§ **Your goal**
Using the listing below, set down exactly the lines starting at the line that contains "Yes, predicted affinity falls steeply, and" and ending at the line that contains "Could P28L, M31L", both included, and no others.

§ **Records**
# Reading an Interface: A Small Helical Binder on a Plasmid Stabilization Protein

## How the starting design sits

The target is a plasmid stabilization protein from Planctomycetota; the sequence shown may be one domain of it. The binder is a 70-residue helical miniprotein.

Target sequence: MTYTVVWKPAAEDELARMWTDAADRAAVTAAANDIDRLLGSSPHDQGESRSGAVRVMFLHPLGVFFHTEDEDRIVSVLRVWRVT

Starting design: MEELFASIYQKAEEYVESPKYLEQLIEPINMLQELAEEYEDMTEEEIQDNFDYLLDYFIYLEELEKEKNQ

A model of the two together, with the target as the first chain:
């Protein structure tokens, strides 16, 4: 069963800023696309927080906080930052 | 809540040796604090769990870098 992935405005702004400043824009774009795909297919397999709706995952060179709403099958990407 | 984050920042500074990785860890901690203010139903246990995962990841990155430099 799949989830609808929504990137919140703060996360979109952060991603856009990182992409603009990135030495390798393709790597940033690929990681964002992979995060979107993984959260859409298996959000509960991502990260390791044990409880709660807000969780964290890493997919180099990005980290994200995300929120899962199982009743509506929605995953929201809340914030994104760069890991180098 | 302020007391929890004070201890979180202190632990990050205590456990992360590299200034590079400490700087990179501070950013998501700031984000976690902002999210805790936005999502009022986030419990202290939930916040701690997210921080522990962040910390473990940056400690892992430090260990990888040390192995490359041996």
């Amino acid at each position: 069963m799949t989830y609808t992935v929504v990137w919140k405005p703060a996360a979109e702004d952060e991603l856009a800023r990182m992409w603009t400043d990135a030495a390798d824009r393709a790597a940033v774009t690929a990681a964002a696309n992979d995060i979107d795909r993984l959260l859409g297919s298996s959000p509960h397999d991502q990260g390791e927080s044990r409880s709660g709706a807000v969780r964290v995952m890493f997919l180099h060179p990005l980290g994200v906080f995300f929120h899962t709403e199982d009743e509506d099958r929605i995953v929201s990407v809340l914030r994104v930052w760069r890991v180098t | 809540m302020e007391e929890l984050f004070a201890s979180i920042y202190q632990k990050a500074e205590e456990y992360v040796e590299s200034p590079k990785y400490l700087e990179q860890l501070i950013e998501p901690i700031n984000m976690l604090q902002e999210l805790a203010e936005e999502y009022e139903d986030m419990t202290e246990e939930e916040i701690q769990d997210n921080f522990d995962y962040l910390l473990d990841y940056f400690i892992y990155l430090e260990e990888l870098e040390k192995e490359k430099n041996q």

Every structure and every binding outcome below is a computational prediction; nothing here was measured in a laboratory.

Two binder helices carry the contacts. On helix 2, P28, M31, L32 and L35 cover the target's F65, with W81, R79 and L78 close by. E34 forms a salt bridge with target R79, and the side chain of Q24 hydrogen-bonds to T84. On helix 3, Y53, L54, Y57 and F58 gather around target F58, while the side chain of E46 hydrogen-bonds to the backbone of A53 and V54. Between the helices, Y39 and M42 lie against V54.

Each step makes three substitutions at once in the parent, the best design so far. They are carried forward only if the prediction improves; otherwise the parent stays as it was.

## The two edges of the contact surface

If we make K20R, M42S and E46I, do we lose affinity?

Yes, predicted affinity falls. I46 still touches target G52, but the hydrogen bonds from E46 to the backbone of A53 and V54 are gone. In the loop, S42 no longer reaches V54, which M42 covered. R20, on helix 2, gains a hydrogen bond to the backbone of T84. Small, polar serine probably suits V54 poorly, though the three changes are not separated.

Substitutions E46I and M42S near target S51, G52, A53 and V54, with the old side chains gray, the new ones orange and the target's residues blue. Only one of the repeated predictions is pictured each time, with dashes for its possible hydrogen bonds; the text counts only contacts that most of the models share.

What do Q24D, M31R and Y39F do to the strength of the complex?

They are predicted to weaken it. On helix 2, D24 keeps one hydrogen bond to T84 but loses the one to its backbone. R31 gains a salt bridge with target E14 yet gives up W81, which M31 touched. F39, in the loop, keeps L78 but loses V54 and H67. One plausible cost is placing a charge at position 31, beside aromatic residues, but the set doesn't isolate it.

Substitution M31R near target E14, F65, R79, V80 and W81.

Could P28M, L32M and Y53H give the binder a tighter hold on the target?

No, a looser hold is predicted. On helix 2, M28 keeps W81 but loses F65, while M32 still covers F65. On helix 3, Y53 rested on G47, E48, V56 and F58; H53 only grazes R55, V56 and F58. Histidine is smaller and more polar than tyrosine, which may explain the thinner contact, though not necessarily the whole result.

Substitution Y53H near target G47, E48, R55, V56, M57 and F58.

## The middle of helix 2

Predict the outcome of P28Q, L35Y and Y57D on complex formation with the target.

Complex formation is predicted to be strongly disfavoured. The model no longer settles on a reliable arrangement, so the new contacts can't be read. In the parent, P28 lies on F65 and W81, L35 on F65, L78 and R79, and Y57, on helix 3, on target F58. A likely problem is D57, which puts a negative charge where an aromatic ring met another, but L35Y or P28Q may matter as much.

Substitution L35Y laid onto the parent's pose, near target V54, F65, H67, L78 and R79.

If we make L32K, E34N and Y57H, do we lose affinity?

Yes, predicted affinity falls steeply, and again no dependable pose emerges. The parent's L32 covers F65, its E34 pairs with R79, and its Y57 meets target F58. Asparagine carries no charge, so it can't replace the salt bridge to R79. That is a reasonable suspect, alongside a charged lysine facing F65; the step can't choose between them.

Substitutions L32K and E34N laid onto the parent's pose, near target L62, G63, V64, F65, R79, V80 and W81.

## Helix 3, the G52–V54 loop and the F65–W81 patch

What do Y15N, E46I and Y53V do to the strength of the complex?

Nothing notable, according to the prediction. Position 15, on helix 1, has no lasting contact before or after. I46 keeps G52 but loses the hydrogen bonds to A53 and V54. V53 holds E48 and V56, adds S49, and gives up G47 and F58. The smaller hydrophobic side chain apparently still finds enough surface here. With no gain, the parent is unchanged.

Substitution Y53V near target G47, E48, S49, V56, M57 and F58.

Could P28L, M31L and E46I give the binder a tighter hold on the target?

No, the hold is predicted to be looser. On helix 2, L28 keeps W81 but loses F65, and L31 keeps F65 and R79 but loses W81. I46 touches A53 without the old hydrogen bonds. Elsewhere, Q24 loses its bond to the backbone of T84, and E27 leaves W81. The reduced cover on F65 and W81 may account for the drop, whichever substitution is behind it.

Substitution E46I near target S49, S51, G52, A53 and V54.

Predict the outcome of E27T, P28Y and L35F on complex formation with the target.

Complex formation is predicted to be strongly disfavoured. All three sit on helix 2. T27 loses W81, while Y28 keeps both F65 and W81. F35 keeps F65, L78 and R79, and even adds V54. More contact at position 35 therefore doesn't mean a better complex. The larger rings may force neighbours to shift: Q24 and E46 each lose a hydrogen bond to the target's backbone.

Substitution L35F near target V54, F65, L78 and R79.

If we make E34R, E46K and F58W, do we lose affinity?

§ **Problem solution**
Yes, predicted affinity falls steeply, and again no dependable pose emerges. The parent's L32 covers F65, its E34 pairs with R79, and its Y57 meets target F58. Asparagine carries no charge, so it can't replace the salt bridge to R79. That is a reasonable suspect, alongside a charged lysine facing F65; the step can't choose between them.

Substitutions L32K and E34N laid onto the parent's pose, near target L62, G63, V64, F65, R79, V80 and W81.

## Helix 3, the G52–V54 loop and the F65–W81 patch

What do Y15N, E46I and Y53V do to the strength of the complex?

Nothing notable, according to the prediction. Position 15, on helix 1, has no lasting contact before or after. I46 keeps G52 but loses the hydrogen bonds to A53 and V54. V53 holds E48 and V56, adds S49, and gives up G47 and F58. The smaller hydrophobic side chain apparently still finds enough surface here. With no gain, the parent is unchanged.

Substitution Y53V near target G47, E48, S49, V56, M57 and F58.

Could P28L, M31L and E46I give the binder a tighter hold on the target?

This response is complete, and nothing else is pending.